My whole life is going down the drain! I made some really really bad bad decisions and I have no friends! I just want to live by my sister and get the hell out of here!
 
My life is pretty much over. It was all lies because I couldn’t line up with anything. I don’t fit in, I have no real friends, and somehow it’s my fault. I married a narcissist and everything I knew was fake. How do you deal with that? How is it that one day you wake up, a person doesn’t want to be with you and NOTHING works out the way you wanted? You can’t even concentrate. You try and it doesn’t work out. How is this even possible? No one can help with that. Not one person can help with anything.
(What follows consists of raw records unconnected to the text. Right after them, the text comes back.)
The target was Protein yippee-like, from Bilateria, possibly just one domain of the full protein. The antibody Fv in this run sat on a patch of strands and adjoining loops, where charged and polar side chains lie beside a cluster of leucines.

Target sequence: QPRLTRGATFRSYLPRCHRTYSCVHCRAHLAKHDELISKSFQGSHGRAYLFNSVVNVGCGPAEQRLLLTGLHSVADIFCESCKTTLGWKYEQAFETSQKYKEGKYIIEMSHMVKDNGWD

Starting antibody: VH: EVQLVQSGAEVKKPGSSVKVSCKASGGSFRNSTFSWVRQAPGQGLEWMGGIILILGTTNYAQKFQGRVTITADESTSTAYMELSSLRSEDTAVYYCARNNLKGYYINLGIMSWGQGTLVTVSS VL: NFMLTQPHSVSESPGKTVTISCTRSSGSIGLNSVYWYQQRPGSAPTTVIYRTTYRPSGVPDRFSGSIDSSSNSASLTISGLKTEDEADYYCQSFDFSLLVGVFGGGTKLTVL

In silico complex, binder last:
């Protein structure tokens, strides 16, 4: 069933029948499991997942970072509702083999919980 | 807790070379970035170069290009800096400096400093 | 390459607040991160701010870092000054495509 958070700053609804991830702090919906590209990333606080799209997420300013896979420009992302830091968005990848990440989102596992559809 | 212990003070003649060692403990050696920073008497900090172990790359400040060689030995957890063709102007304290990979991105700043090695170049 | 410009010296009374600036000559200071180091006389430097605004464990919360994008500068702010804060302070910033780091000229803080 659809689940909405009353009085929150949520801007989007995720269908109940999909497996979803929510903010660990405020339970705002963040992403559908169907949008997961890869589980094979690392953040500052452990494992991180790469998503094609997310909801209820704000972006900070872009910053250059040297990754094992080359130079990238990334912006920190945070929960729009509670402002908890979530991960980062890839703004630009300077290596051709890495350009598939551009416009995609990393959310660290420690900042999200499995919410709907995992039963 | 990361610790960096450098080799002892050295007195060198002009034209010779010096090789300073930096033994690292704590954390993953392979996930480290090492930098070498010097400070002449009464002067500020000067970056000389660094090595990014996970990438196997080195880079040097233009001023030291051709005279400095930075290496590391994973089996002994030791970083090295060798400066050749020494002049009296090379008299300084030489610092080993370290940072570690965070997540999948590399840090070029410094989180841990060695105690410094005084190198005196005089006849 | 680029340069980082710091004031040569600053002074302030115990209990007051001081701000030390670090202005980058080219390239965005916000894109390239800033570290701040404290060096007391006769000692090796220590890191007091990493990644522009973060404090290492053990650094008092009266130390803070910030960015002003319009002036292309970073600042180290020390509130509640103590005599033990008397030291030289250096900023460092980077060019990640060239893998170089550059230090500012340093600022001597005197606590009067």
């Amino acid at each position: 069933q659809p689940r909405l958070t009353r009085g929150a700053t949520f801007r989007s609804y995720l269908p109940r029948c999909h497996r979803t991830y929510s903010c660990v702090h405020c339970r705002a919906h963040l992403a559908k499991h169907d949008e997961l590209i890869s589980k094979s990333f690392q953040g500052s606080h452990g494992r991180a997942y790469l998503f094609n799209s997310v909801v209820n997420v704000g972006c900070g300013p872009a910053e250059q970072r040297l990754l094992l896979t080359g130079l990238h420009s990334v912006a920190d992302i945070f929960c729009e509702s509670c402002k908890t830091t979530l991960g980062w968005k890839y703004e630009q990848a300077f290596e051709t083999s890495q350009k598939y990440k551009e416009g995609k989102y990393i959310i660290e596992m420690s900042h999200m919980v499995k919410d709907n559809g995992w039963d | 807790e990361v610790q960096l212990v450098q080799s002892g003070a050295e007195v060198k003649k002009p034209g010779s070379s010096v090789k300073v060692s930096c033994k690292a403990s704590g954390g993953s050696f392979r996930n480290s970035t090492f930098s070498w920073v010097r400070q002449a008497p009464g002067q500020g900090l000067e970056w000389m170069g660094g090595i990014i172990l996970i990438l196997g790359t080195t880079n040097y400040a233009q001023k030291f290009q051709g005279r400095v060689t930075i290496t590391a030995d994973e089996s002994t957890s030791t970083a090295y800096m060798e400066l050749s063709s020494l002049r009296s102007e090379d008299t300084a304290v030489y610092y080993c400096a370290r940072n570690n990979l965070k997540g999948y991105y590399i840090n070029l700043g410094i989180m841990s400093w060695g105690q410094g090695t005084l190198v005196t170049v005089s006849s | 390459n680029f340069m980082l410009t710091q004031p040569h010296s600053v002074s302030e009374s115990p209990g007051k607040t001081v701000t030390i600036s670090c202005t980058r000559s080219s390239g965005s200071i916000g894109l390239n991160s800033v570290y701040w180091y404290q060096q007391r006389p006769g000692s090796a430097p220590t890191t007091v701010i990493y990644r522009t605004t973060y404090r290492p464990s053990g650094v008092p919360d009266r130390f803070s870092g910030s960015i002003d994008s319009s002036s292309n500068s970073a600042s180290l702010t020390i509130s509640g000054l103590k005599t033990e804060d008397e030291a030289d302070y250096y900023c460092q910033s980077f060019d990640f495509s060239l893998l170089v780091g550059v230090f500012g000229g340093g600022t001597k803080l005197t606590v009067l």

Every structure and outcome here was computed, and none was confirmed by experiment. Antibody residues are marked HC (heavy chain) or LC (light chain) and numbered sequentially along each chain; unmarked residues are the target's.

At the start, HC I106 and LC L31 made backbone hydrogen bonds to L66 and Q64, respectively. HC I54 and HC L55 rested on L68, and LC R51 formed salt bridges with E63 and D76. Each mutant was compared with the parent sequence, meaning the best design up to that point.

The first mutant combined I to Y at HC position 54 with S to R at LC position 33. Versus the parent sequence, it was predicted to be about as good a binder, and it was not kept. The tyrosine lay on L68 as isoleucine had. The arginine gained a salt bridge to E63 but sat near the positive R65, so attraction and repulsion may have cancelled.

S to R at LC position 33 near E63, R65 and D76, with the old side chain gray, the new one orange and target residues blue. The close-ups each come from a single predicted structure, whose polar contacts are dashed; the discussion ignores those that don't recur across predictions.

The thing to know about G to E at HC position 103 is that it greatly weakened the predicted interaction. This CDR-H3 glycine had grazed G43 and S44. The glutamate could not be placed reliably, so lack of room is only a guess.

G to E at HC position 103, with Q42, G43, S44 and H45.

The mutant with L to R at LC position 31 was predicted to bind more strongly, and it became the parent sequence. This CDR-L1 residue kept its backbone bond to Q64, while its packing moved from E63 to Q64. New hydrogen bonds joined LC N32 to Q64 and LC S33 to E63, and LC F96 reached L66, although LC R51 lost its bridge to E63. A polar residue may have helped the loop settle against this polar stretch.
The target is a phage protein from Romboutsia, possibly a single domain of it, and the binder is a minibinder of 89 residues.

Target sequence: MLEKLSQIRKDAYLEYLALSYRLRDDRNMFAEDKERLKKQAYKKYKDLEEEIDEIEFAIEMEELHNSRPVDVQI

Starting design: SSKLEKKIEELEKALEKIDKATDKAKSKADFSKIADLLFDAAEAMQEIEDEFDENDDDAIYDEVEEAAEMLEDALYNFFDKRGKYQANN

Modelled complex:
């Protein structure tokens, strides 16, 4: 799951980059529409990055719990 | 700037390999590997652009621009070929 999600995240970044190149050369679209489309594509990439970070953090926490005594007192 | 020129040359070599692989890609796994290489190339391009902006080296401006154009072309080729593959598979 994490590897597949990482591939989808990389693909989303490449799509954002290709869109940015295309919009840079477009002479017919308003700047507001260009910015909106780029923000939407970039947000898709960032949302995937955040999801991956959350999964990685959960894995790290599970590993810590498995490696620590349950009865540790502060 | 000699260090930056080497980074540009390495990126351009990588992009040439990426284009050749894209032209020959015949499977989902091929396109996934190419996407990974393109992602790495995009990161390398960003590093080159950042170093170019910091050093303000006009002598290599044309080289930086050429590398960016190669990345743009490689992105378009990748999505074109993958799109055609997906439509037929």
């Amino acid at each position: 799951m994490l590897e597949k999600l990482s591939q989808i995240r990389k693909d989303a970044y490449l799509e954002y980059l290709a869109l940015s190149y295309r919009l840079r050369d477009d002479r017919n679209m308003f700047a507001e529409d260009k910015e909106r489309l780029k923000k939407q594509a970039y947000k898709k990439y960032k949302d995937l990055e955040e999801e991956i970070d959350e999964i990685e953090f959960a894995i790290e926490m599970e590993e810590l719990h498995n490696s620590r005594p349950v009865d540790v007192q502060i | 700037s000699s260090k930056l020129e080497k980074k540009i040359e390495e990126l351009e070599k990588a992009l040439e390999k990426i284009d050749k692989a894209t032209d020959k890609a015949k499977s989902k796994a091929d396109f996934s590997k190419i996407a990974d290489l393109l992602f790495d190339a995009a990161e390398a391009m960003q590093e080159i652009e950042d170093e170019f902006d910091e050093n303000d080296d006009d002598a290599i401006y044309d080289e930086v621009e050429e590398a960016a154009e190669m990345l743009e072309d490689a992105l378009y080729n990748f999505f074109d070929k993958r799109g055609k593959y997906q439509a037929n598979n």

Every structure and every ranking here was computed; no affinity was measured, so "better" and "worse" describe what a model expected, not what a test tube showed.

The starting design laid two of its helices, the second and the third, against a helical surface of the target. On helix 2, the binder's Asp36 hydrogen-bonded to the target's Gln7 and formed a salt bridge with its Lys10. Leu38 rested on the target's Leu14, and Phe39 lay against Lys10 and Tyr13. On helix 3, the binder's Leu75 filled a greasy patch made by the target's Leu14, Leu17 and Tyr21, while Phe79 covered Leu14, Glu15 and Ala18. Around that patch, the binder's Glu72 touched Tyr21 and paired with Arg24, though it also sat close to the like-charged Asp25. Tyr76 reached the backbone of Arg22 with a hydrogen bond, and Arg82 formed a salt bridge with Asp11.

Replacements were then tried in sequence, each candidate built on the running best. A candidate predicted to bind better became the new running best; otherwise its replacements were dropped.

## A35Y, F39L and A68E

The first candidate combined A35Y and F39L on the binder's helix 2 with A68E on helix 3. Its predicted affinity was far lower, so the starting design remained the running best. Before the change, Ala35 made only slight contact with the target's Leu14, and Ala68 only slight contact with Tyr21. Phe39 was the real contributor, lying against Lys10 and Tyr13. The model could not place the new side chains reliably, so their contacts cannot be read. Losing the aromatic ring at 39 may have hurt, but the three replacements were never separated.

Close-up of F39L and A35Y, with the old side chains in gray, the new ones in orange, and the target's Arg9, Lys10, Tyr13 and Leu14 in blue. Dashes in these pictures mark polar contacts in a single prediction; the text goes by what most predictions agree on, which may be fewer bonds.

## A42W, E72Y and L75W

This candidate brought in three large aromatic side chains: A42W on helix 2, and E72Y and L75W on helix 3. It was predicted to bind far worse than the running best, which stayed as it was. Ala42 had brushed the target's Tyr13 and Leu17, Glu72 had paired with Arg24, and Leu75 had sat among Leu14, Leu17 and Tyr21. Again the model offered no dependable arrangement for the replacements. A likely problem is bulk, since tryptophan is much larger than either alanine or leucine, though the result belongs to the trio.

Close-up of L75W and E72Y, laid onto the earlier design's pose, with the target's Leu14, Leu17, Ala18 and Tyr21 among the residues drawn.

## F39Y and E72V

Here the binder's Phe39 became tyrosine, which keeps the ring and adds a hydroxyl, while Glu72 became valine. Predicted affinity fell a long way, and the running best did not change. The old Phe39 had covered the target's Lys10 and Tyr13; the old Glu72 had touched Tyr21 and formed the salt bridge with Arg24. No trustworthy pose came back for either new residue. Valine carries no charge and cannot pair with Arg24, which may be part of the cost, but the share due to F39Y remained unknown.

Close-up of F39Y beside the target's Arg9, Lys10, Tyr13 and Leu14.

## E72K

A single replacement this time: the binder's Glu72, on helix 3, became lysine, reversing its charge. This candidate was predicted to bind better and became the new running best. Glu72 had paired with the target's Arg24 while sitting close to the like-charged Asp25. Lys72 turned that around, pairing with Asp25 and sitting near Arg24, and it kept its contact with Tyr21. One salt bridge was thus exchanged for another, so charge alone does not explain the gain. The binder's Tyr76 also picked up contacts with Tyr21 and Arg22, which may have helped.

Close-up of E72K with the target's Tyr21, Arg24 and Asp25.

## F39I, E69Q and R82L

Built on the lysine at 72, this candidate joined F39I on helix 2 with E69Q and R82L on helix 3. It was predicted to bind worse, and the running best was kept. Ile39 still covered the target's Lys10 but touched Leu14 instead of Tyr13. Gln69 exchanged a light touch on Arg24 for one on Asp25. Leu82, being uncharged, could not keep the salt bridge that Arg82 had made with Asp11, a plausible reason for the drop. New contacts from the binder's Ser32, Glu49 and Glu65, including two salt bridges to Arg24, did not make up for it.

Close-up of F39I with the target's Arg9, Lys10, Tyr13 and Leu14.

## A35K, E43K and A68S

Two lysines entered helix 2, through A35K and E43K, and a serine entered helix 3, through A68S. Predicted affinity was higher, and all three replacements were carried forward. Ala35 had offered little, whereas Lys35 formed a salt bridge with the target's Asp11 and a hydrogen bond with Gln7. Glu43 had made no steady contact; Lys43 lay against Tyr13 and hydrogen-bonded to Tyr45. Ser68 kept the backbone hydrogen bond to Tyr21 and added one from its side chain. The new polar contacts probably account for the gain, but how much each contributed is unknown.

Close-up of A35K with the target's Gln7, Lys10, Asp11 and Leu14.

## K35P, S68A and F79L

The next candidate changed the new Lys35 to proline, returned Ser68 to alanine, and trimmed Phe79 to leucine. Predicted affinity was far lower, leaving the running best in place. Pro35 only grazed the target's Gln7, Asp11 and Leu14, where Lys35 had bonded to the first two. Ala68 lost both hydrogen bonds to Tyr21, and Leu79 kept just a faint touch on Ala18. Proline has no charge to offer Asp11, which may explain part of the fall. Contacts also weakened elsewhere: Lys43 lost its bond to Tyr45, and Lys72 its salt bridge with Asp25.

Everyone just keeps telling me to do this or that and nothing works out. No new friends, and coronavirus made it worse. I am constantly used too. What the hell.
 
Is your therapist helping?
No, nothing helps because I cannot get my life back on track. I feel like crap. No one wants to be my friend and I see what I went to- basically a poor, I respected piece of crap that cannot get better. I don’t feel right. She can’t help with feelings. I ask, and all she does is talk about trauma. Well, how do you feel differently? That is what I need to do without letting my life fall apart even though it is
 
No one can seem to help me get over the past and find something new. I am scared to move on in a way. Everything is just messed up. I am mentally overwhelmed with trying to keep up, I can’t focus and the more I can’t focus, the more my life falls apart and the more I can’t focus.